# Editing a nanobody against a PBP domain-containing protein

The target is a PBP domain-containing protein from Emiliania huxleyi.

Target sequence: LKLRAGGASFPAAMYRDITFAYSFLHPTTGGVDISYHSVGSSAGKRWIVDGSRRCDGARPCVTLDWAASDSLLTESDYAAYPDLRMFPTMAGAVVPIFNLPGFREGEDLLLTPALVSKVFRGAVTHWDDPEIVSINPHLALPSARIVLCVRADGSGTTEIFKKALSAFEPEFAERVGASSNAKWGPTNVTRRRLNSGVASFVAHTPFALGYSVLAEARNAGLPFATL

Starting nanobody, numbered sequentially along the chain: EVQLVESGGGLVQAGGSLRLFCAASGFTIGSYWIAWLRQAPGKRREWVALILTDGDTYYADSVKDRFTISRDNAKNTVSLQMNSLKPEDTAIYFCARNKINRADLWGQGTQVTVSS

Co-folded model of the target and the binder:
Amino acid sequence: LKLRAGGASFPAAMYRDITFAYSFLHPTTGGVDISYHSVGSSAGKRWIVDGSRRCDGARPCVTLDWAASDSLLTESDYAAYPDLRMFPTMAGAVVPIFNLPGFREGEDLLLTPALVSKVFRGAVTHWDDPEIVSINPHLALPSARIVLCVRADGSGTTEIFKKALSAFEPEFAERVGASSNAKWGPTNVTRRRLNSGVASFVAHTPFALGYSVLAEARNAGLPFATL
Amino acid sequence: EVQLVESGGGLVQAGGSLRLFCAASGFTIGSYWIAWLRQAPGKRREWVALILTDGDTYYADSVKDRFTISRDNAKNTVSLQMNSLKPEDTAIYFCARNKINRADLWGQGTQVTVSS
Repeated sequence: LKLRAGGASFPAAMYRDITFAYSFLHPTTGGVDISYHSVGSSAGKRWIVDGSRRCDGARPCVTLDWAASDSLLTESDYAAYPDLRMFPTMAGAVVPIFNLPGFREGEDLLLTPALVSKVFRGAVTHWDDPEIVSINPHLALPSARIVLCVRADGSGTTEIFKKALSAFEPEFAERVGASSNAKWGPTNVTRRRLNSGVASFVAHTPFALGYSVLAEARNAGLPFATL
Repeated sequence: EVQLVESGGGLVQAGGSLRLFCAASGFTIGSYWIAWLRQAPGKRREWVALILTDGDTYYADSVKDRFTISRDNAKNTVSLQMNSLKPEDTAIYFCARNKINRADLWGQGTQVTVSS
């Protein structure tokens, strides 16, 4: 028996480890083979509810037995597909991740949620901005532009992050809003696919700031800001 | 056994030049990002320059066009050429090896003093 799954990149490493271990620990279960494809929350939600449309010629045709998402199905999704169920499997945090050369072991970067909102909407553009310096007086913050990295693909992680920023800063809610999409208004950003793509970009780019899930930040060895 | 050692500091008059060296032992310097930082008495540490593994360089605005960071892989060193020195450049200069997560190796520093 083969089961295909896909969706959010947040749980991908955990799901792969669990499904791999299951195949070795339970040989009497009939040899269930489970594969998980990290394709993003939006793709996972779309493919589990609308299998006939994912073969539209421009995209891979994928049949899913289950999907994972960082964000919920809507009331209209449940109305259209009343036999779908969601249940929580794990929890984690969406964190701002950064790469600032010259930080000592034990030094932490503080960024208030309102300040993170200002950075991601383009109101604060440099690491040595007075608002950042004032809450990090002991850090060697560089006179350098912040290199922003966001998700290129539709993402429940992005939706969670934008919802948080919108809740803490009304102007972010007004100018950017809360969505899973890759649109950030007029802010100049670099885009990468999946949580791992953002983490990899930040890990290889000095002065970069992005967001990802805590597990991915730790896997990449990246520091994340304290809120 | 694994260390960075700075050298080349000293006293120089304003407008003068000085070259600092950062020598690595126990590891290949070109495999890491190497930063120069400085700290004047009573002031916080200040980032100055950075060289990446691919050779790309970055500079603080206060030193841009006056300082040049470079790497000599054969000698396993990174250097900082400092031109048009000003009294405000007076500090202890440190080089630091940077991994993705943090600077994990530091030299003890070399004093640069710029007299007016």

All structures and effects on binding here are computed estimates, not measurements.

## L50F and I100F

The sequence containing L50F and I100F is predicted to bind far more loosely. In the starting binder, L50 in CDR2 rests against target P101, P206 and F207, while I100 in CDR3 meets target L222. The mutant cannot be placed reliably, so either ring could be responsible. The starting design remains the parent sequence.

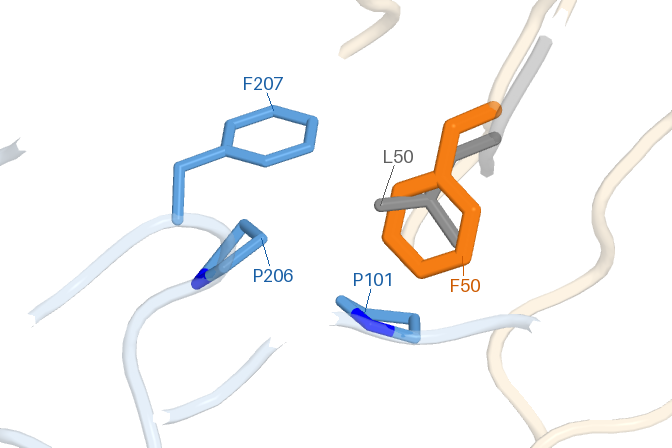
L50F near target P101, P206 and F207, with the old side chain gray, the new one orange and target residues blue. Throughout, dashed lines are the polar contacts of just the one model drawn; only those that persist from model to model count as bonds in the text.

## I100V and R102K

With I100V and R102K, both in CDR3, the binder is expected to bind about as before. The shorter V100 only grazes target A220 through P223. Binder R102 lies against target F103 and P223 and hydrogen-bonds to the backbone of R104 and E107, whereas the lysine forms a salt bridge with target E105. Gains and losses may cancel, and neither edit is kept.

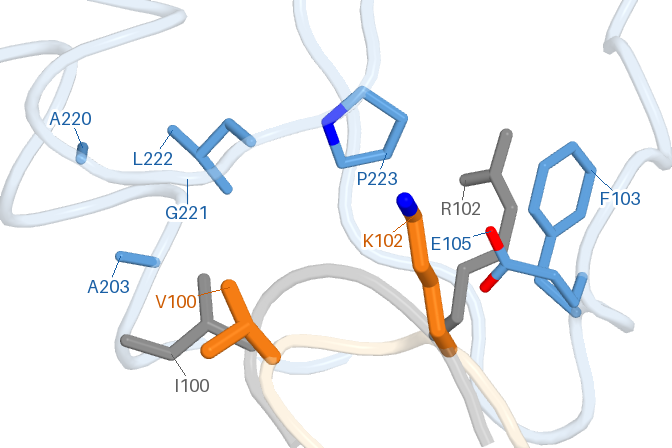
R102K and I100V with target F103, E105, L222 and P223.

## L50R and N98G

====================

| TASK ITEM |
Please retype, exactly and only, the lines from the one holding "## I100V and R102K" to the end of the entries, both ends included, without any pictures.

| YOUR SOLUTION |
## I100V and R102K

With I100V and R102K, both in CDR3, the binder is expected to bind about as before. The shorter V100 only grazes target A220 through P223. Binder R102 lies against target F103 and P223 and hydrogen-bonds to the backbone of R104 and E107, whereas the lysine forms a salt bridge with target E105. Gains and losses may cancel, and neither edit is kept.

R102K and I100V with target F103, E105, L222 and P223.

## L50R and N98G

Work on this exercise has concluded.